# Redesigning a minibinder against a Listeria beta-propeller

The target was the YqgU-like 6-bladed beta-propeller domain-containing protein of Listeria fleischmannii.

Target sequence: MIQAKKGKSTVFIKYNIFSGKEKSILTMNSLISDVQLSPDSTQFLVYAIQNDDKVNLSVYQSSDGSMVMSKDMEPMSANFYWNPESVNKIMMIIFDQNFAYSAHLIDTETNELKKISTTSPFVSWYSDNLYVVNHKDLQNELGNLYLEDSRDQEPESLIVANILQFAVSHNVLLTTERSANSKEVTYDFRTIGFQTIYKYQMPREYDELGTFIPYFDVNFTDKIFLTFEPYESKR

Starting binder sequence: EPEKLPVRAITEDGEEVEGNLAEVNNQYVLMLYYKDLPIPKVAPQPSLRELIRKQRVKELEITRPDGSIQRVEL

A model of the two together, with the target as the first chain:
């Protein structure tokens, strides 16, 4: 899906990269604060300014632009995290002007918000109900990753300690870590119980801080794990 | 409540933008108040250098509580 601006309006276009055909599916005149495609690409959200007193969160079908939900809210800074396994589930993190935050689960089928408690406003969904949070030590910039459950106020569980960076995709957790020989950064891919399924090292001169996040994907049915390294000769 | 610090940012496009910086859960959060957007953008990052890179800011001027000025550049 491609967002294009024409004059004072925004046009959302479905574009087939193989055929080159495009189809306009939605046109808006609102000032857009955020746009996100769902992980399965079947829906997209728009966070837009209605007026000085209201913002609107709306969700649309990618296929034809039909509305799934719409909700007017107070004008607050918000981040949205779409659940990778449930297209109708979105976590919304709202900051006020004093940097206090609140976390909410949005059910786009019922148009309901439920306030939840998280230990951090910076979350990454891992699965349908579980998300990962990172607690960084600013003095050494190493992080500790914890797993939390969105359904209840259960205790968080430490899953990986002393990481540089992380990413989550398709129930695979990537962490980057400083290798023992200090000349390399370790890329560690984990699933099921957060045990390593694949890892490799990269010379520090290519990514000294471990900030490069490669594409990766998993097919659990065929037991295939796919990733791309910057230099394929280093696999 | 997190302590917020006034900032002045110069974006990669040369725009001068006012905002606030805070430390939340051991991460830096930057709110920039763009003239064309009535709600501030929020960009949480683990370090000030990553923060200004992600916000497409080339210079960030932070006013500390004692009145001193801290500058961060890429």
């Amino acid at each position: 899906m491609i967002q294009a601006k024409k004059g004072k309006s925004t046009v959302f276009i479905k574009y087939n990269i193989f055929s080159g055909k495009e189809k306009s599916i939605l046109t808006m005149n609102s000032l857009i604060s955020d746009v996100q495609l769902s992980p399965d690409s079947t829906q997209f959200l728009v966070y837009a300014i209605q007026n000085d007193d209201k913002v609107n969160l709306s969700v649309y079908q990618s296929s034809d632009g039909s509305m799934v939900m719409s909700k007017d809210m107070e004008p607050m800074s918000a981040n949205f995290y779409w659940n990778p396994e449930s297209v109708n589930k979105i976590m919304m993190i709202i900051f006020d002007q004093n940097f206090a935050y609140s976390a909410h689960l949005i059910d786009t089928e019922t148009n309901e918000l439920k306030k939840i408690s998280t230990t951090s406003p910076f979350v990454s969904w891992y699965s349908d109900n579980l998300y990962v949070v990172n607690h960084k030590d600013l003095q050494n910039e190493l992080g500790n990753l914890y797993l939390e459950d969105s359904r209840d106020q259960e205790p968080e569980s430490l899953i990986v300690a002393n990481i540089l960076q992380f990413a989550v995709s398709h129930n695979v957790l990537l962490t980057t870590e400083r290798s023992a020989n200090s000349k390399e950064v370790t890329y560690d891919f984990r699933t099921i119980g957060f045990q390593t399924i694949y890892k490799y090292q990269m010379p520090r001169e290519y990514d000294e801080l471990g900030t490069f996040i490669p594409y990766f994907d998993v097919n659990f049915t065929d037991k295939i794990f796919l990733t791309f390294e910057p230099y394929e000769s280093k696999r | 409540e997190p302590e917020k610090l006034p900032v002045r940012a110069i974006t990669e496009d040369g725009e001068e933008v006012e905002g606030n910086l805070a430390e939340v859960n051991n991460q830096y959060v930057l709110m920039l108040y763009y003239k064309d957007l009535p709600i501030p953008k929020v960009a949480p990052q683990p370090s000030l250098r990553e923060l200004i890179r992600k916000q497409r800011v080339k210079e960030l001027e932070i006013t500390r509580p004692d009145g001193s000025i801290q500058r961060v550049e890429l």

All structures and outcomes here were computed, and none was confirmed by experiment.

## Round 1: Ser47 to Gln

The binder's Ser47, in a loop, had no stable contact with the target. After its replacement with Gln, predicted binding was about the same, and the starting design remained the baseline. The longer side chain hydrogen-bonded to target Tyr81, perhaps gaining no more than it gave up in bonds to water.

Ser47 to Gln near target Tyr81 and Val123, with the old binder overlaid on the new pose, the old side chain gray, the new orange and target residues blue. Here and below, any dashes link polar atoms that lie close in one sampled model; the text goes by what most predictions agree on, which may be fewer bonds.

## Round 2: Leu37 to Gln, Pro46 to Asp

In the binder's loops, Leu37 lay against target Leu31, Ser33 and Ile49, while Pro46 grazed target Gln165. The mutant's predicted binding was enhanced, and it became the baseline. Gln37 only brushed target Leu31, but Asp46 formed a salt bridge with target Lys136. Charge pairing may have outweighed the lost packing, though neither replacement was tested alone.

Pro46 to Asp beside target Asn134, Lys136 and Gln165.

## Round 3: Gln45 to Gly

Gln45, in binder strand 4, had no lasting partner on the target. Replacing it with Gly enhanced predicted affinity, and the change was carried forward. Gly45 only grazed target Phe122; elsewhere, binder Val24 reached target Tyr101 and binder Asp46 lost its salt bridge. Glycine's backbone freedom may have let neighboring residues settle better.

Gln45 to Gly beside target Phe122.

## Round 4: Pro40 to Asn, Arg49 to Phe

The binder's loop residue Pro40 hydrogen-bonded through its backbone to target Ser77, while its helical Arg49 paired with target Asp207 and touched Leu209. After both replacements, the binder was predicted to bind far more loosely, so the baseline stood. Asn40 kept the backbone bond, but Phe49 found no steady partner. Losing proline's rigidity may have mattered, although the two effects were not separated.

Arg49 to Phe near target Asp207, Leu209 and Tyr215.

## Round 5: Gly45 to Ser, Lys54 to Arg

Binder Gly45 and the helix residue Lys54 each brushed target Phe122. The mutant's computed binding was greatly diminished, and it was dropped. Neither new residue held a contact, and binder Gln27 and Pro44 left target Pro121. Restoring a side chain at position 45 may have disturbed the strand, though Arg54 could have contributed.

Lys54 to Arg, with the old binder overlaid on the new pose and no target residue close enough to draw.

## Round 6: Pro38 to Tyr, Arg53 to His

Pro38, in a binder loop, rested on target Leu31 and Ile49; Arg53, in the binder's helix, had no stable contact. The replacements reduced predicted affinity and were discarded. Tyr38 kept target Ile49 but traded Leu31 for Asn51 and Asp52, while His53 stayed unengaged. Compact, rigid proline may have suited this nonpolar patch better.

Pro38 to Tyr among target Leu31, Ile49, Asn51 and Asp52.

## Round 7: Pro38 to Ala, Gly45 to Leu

--- --- ---

Exercise description => Transcribe the listing so that each line matches exactly.

Your response =>
# Redesigning a minibinder against a Listeria beta-propeller

The target was the YqgU-like 6-bladed beta-propeller domain-containing protein of Listeria fleischmannii.

Target sequence: MIQAKKGKSTVFIKYNIFSGKEKSILTMNSLISDVQLSPDSTQFLVYAIQNDDKVNLSVYQSSDGSMVMSKDMEPMSANFYWNPESVNKIMMIIFDQNFAYSAHLIDTETNELKKISTTSPFVSWYSDNLYVVNHKDLQNELGNLYLEDSRDQEPESLIVANILQFAVSHNVLLTTERSANSKEVTYDFRTIGFQTIYKYQMPREYDELGTFIPYFDVNFTDKIFLTFEPYESKR

Starting binder sequence: EPEKLPVRAITEDGEEVEGNLAEVNNQYVLMLYYKDLPIPKVAPQPSLRELIRKQRVKELEITRPDGSIQRVEL

A model of the two together, with the target as the first chain:
């Protein structure tokens, strides 16, 4: 899906990269604060300014632009995290002007918000109900990753300690870590119980801080794990 | 409540933008108040250098509580 601006309006276009055909599916005149495609690409959200007193969160079908939900809210800074396994589930993190935050689960089928408690406003969904949070030590910039459950106020569980960076995709957790020989950064891919399924090292001169996040994907049915390294000769 | 610090940012496009910086859960959060957007953008990052890179800011001027000025550049 491609967002294009024409004059004072925004046009959302479905574009087939193989055929080159495009189809306009939605046109808006609102000032857009955020746009996100769902992980399965079947829906997209728009966070837009209605007026000085209201913002609107709306969700649309990618296929034809039909509305799934719409909700007017107070004008607050918000981040949205779409659940990778449930297209109708979105976590919304709202900051006020004093940097206090609140976390909410949005059910786009019922148009309901439920306030939840998280230990951090910076979350990454891992699965349908579980998300990962990172607690960084600013003095050494190493992080500790914890797993939390969105359904209840259960205790968080430490899953990986002393990481540089992380990413989550398709129930695979990537962490980057400083290798023992200090000349390399370790890329560690984990699933099921957060045990390593694949890892490799990269010379520090290519990514000294471990900030490069490669594409990766998993097919659990065929037991295939796919990733791309910057230099394929280093696999 | 997190302590917020006034900032002045110069974006990669040369725009001068006012905002606030805070430390939340051991991460830096930057709110920039763009003239064309009535709600501030929020960009949480683990370090000030990553923060200004992600916000497409080339210079960030932070006013500390004692009145001193801290500058961060890429």
């Amino acid at each position: 899906m491609i967002q294009a601006k024409k004059g004072k309006s925004t046009v959302f276009i479905k574009y087939n990269i193989f055929s080159g055909k495009e189809k306009s599916i939605l046109t808006m005149n609102s000032l857009i604060s955020d746009v996100q495609l769902s992980p399965d690409s079947t829906q997209f959200l728009v966070y837009a300014i209605q007026n000085d007193d209201k913002v609107n969160l709306s969700v649309y079908q990618s296929s034809d632009g039909s509305m799934v939900m719409s909700k007017d809210m107070e004008p607050m800074s918000a981040n949205f995290y779409w659940n990778p396994e449930s297209v109708n589930k979105i976590m919304m993190i709202i900051f006020d002007q004093n940097f206090a935050y609140s976390a909410h689960l949005i059910d786009t089928e019922t148009n309901e918000l439920k306030k939840i408690s998280t230990t951090s406003p910076f979350v990454s969904w891992y699965s349908d109900n579980l998300y990962v949070v990172n607690h960084k030590d600013l003095q050494n910039e190493l992080g500790n990753l914890y797993l939390e459950d969105s359904r209840d106020q259960e205790p968080e569980s430490l899953i990986v300690a002393n990481i540089l960076q992380f990413a989550v995709s398709h129930n695979v957790l990537l962490t980057t870590e400083r290798s023992a020989n200090s000349k390399e950064v370790t890329y560690d891919f984990r699933t099921i119980g957060f045990q390593t399924i694949y890892k490799y090292q990269m010379p520090r001169e290519y990514d000294e801080l471990g900030t490069f996040i490669p594409y990766f994907d998993v097919n659990f049915t065929d037991k295939i794990f796919l990733t791309f390294e910057p230099y394929e000769s280093k696999r | 409540e997190p302590e917020k610090l006034p900032v002045r940012a110069i974006t990669e496009d040369g725009e001068e933008v006012e905002g606030n910086l805070a430390e939340v859960n051991n991460q830096y959060v930057l709110m920039l108040y763009y003239k064309d957007l009535p709600i501030p953008k929020v960009a949480p990052q683990p370090s000030l250098r990553e923060l200004i890179r992600k916000q497409r800011v080339k210079e960030l001027e932070i006013t500390r509580p004692d009145g001193s000025i801290q500058r961060v550049e890429l």

All structures and outcomes here were computed, and none was confirmed by experiment.

## Round 1: Ser47 to Gln

The binder's Ser47, in a loop, had no stable contact with the target. After its replacement with Gln, predicted binding was about the same, and the starting design remained the baseline. The longer side chain hydrogen-bonded to target Tyr81, perhaps gaining no more than it gave up in bonds to water.

Ser47 to Gln near target Tyr81 and Val123, with the old binder overlaid on the new pose, the old side chain gray, the new orange and target residues blue. Here and below, any dashes link polar atoms that lie close in one sampled model; the text goes by what most predictions agree on, which may be fewer bonds.

## Round 2: Leu37 to Gln, Pro46 to Asp

In the binder's loops, Leu37 lay against target Leu31, Ser33 and Ile49, while Pro46 grazed target Gln165. The mutant's predicted binding was enhanced, and it became the baseline. Gln37 only brushed target Leu31, but Asp46 formed a salt bridge with target Lys136. Charge pairing may have outweighed the lost packing, though neither replacement was tested alone.

Pro46 to Asp beside target Asn134, Lys136 and Gln165.

## Round 3: Gln45 to Gly

Gln45, in binder strand 4, had no lasting partner on the target. Replacing it with Gly enhanced predicted affinity, and the change was carried forward. Gly45 only grazed target Phe122; elsewhere, binder Val24 reached target Tyr101 and binder Asp46 lost its salt bridge. Glycine's backbone freedom may have let neighboring residues settle better.

Gln45 to Gly beside target Phe122.

## Round 4: Pro40 to Asn, Arg49 to Phe

The binder's loop residue Pro40 hydrogen-bonded through its backbone to target Ser77, while its helical Arg49 paired with target Asp207 and touched Leu209. After both replacements, the binder was predicted to bind far more loosely, so the baseline stood. Asn40 kept the backbone bond, but Phe49 found no steady partner. Losing proline's rigidity may have mattered, although the two effects were not separated.

Arg49 to Phe near target Asp207, Leu209 and Tyr215.

## Round 5: Gly45 to Ser, Lys54 to Arg

Binder Gly45 and the helix residue Lys54 each brushed target Phe122. The mutant's computed binding was greatly diminished, and it was dropped. Neither new residue held a contact, and binder Gln27 and Pro44 left target Pro121. Restoring a side chain at position 45 may have disturbed the strand, though Arg54 could have contributed.

Lys54 to Arg, with the old binder overlaid on the new pose and no target residue close enough to draw.

## Round 6: Pro38 to Tyr, Arg53 to His

Pro38, in a binder loop, rested on target Leu31 and Ile49; Arg53, in the binder's helix, had no stable contact. The replacements reduced predicted affinity and were discarded. Tyr38 kept target Ile49 but traded Leu31 for Asn51 and Asp52, while His53 stayed unengaged. Compact, rigid proline may have suited this nonpolar patch better.

Pro38 to Tyr among target Leu31, Ile49, Asn51 and Asp52.

## Round 7: Pro38 to Ala, Gly45 to Leu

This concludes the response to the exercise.